There are 1.1 million new prostate cancer diagnoses per year. In industrialized countries, 50 percent of those men will receive some level of ADT, a treatment that suppresses testosterone and helps reduce cancers or slow their growth.
But lead author Dr. Kevin Nead, a resident at the University of Pennsylvania, said that his findings shouldn’t change how prostate cancer is treated right away. Since his study looked at past data, there could be confounding factors. For example, the patients who received ADT in their data could have been older and sicker, possibly more prone to dementia anyway.
“We need to look at this prospectively, and not just retrospectively, before we would change clinical care,” he said.
The role of testosterone
Nead and Nigam Shah, a biomedical informatics researcher at Stanford, looked at medical records from the Stanford University Health System from 1994 to 2013. Of the 9,272 men they found with prostate cancer diagnoses, 1,826 were receiving ADT. The study excluded men with previous dementia diagnoses, and only included those who had records available for follow-up visits.
The results showed that men receiving ADT were almost twice as likely to develop dementia as those without ADT — in absolute terms, 7.9 percent of the former group developed the condition, compared to 3.5 percent of the latter.
The researchers’ previous work showed a correlation between ADT and Alzheimer’s; this study expands that finding to all dementias.
Testosterone is known to offer multiple protections for the brain. It regulates how much amyloid protein is produced (the buildups in the brain associated with Alzheimer’s) and helps regulate amyloid degradation and destruction. It’s useful against more general dementia as well: Testosterone decreases levels of brain inflammation, promotes growth and the ability of neurons to survive, and increases neural stem cells.
Christian Pike, an associate professor of gerontology at University of Southern California, has done studies with mice genetically altered to develop Alzheimer’s and found that if he removed their testes (decreasing testosterone by 95 percent), or gave them a common ADT drug, lupron, they had a much greater acceleration of the disease. “If you get rid of testosterone, it leads to an environment that’s really conducive to Alzheimer’s pathology,” he said.

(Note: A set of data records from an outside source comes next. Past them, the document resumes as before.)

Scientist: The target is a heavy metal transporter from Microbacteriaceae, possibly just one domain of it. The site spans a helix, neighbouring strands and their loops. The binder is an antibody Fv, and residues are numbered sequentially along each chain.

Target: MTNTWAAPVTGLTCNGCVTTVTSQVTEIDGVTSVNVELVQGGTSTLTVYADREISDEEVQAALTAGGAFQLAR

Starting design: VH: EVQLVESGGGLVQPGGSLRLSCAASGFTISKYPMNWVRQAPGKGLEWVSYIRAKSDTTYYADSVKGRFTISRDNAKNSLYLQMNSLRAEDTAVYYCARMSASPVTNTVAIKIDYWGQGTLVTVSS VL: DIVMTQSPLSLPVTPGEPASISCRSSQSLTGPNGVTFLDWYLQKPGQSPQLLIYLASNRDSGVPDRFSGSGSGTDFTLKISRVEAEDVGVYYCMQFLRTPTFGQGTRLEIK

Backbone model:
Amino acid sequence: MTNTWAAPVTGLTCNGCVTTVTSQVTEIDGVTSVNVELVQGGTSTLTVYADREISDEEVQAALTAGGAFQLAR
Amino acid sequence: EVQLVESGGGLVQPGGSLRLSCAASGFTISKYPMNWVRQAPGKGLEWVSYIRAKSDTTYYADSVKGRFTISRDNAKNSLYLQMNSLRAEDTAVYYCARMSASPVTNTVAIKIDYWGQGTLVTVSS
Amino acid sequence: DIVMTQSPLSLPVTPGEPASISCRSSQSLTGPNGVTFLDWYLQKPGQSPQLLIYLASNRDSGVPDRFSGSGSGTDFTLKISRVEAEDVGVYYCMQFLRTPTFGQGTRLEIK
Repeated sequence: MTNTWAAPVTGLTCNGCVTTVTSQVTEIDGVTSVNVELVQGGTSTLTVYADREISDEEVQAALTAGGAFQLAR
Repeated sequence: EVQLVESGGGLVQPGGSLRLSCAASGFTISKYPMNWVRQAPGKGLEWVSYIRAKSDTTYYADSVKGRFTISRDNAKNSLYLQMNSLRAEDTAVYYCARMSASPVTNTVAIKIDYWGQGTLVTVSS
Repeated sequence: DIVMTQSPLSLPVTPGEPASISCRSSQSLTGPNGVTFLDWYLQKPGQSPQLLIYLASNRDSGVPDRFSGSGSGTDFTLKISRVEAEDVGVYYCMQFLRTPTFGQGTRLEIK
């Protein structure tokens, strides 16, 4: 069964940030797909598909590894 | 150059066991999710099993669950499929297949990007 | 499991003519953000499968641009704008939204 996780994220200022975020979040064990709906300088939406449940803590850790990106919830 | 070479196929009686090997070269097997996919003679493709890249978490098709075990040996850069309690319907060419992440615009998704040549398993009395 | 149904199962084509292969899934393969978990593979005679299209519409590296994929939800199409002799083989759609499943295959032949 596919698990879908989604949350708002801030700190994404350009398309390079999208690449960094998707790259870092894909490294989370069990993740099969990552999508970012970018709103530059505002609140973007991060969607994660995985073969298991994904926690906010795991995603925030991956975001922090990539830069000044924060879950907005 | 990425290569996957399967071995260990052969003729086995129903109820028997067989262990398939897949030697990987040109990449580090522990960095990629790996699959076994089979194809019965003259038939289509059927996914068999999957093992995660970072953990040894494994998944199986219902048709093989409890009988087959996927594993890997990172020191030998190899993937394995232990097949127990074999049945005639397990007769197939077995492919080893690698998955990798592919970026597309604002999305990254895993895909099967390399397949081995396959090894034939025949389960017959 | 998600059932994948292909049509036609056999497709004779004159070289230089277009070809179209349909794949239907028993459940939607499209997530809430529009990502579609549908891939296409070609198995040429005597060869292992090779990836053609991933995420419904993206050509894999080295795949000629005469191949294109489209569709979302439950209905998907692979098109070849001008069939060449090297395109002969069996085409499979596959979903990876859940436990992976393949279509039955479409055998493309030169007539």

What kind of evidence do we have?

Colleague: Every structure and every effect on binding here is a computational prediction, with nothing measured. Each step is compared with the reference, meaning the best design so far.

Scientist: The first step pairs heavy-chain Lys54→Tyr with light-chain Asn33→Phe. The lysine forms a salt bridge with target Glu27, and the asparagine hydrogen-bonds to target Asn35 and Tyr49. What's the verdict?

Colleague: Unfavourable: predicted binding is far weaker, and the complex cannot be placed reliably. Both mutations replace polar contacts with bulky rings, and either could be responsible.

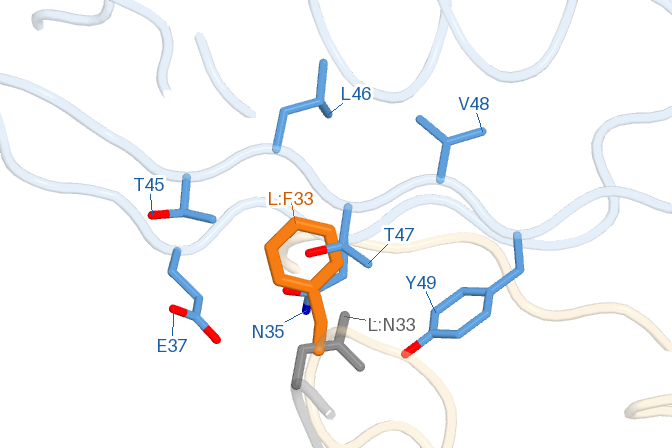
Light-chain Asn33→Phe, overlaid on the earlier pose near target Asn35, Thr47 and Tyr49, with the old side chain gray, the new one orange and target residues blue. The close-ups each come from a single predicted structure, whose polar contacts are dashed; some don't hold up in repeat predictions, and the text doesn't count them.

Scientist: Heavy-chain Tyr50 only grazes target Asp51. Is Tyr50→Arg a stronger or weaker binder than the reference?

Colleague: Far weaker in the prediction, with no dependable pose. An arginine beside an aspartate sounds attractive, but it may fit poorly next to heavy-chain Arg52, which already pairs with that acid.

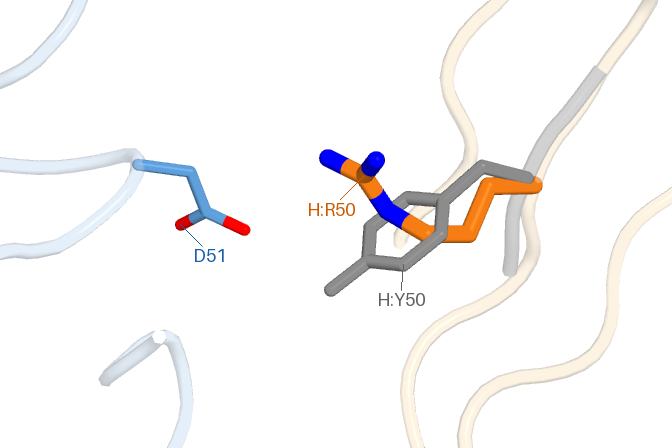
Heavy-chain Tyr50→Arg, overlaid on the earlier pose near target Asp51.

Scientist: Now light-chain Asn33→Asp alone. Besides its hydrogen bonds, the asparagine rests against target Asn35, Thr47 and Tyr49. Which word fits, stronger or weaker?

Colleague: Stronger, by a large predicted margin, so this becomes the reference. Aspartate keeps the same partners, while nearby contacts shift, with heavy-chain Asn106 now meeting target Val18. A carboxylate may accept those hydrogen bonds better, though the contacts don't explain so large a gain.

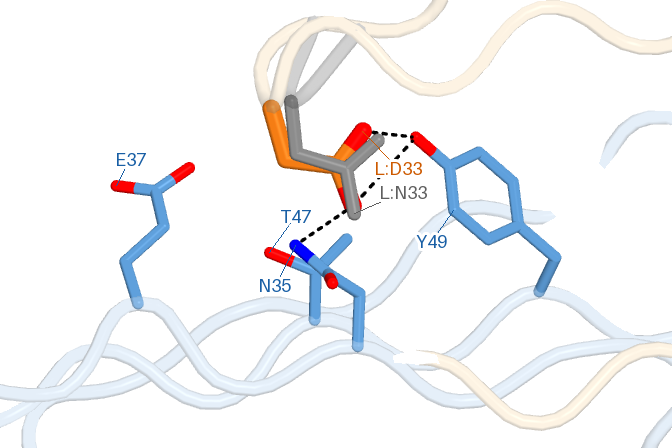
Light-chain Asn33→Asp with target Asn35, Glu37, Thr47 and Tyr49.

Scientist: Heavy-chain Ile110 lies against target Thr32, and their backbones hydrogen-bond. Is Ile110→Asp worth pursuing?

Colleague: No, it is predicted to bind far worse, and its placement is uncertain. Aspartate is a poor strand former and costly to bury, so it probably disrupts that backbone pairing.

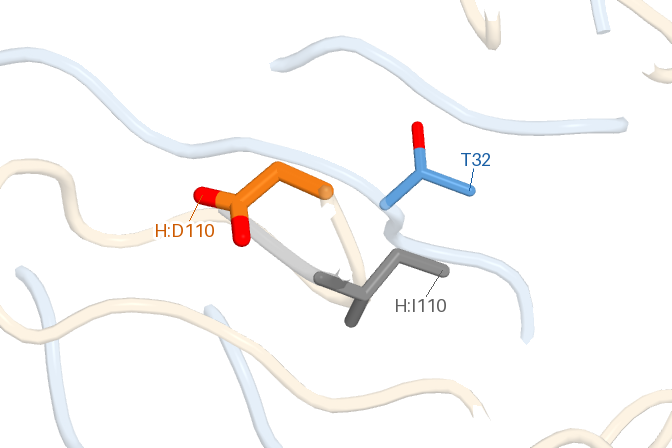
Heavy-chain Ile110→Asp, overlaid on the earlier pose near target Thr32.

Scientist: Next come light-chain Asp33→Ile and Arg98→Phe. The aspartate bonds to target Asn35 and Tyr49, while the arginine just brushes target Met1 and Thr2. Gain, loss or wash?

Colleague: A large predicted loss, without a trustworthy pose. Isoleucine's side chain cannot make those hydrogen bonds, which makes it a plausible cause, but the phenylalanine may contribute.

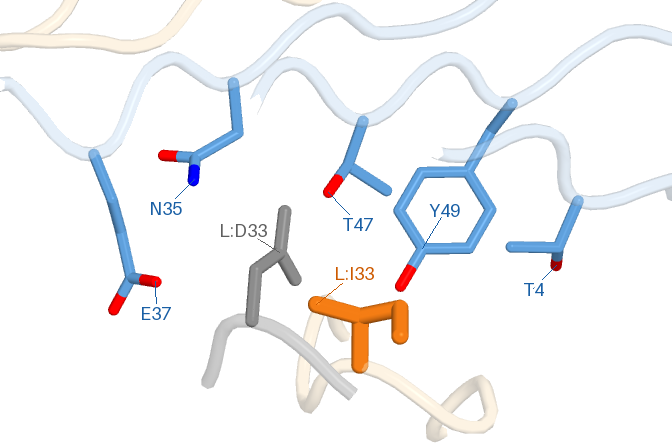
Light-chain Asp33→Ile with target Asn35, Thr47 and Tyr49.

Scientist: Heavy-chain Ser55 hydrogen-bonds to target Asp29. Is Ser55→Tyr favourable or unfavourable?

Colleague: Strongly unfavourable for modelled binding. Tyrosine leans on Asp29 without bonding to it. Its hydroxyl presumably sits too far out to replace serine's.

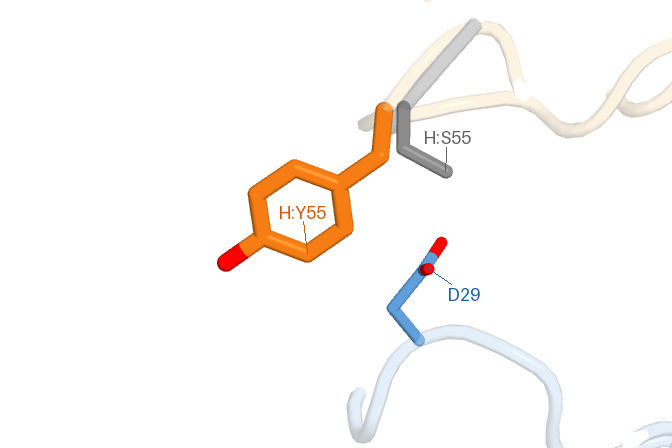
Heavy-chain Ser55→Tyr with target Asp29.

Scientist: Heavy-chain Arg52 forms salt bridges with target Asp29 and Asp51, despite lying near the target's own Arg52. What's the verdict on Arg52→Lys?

Caution in changing treatment
A collaboration between prostate cancer and Alzheimer’s researchers could lead to benefits on both sides: Alzheimer’s researchers could learn more about the influence of low testosterone on the brain, and oncologists could learn strategies to allow them to continue ADT. Pike said that there are synthetic testosterone drugs, called selective androgen receptor modulators (SARMS), in clinical trials that could be combined with ADT. They could provide the hormone’s protective benefits to the rest of the body, while letting the ADT influence the cancer growth.
Further, it appears that not every patient has the same risk when given ADT. Brian Gonzalez, an assistant professor at the Rutgers Cancer Institute in New Jersey, compared men receiving hormonal therapy for prostate cancer to men who were not and saw that a patient’s genetic makeup partially explained why some showed a greater risk of cognitive impairment than others.
“I’m working on designing future studies that take a personalized medicine approach to identifying which patients are at greatest risk based on their DNA,” he said. “Rather than recommending an adjustment to treatment for most patients, I think this information should simply be factored into the risk-benefit conversation that oncologists and patients have before starting hormonal therapy for prostate cancer.”
All cancer treatments have side effects, Nead said, and need careful consideration before their implementation. For now, Nead doesn’t think treatment courses should be changed. Instead, what a large retrospective study like this offers is a marker of where to perform new research. “When you use ADT in appropriate selected men, they live longer,” he said. “So I think we need to have a really high bar before we start changing the way that we treat people.”